Saved data entries:
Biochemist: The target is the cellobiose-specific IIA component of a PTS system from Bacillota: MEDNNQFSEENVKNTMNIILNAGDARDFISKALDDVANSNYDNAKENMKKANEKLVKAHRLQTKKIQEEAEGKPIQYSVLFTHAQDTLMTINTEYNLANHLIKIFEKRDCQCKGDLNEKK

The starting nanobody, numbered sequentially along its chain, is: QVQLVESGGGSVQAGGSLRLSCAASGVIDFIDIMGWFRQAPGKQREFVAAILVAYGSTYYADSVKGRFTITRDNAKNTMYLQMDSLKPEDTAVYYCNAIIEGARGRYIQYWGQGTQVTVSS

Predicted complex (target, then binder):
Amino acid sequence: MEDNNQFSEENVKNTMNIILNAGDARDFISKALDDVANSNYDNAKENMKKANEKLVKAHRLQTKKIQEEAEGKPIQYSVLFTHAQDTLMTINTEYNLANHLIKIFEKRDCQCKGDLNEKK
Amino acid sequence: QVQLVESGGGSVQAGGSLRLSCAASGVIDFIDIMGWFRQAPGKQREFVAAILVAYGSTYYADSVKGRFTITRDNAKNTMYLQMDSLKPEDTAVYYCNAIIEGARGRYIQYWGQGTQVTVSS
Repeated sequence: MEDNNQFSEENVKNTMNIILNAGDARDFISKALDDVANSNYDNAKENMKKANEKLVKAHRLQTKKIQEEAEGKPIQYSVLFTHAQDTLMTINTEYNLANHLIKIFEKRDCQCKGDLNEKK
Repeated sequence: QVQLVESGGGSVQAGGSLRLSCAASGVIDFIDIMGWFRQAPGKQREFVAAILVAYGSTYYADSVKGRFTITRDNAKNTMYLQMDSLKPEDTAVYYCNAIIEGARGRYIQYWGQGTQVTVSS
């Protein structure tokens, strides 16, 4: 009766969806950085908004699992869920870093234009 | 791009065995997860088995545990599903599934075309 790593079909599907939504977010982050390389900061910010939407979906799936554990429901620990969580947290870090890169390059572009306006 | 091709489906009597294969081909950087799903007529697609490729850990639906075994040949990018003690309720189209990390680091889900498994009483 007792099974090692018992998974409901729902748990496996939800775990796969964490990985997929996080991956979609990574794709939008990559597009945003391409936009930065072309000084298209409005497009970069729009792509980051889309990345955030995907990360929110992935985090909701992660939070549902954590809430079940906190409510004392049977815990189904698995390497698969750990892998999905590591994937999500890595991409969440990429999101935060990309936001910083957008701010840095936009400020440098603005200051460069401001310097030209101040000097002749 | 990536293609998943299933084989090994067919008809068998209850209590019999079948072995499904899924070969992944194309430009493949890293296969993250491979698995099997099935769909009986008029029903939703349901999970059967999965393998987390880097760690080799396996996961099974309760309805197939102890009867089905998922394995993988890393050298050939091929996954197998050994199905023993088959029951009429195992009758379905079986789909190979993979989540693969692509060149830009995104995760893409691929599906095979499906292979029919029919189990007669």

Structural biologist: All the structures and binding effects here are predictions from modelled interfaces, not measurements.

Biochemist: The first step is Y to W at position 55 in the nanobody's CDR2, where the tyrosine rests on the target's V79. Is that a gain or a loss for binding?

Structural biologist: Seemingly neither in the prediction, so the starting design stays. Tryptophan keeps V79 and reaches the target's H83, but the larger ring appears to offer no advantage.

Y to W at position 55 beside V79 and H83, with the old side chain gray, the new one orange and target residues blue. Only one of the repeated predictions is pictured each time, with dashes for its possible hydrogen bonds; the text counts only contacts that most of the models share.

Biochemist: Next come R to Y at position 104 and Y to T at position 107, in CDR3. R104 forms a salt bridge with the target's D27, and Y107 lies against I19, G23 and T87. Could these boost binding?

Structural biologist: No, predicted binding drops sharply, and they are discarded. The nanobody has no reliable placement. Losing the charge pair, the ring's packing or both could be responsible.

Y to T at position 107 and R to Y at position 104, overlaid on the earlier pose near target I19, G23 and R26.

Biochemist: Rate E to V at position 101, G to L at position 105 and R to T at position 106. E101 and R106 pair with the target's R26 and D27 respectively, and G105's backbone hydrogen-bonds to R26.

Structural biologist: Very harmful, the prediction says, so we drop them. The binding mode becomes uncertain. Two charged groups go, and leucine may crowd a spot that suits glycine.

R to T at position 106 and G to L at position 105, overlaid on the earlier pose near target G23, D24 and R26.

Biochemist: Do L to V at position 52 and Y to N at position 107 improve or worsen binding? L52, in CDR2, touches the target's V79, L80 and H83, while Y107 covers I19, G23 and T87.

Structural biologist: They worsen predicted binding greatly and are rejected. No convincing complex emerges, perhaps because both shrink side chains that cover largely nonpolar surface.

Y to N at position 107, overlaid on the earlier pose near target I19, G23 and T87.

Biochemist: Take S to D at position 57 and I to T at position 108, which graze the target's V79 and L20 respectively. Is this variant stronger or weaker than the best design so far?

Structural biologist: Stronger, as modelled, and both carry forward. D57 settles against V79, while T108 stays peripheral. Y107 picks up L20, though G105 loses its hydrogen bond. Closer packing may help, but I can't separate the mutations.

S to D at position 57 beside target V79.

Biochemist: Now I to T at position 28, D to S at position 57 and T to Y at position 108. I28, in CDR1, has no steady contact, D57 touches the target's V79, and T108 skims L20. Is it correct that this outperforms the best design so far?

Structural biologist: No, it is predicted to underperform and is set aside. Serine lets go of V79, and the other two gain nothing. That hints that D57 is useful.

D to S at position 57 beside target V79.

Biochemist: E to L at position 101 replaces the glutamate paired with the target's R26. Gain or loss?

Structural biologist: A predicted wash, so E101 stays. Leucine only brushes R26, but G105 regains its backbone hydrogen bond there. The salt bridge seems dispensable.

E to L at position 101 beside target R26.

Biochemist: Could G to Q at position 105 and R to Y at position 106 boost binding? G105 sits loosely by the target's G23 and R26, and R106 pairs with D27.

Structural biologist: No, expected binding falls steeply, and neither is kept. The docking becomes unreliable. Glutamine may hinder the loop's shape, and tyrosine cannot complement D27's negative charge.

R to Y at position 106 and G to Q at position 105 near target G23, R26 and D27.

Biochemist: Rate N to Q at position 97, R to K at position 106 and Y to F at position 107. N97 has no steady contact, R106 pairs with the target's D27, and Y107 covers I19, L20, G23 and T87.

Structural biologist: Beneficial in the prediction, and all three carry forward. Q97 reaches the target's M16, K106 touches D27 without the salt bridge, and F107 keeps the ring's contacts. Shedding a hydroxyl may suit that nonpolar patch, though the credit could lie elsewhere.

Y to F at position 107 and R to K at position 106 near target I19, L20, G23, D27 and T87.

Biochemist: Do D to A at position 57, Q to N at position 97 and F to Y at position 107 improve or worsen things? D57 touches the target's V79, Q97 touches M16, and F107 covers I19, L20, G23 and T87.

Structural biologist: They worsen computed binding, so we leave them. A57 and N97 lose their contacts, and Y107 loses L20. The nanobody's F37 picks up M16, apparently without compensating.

TASK TO CARRY OUT :: Scan the data above; copy every line where "stays" appears.

TASK SOLUTION ::
Structural biologist: Seemingly neither in the prediction, so the starting design stays. Tryptophan keeps V79 and reaches the target's H83, but the larger ring appears to offer no advantage.
Structural biologist: Stronger, as modelled, and both carry forward. D57 settles against V79, while T108 stays peripheral. Y107 picks up L20, though G105 loses its hydrogen bond. Closer packing may help, but I can't separate the mutations.
Structural biologist: A predicted wash, so E101 stays. Leucine only brushes R26, but G105 regains its backbone hydrogen bond there. The salt bridge seems dispensable.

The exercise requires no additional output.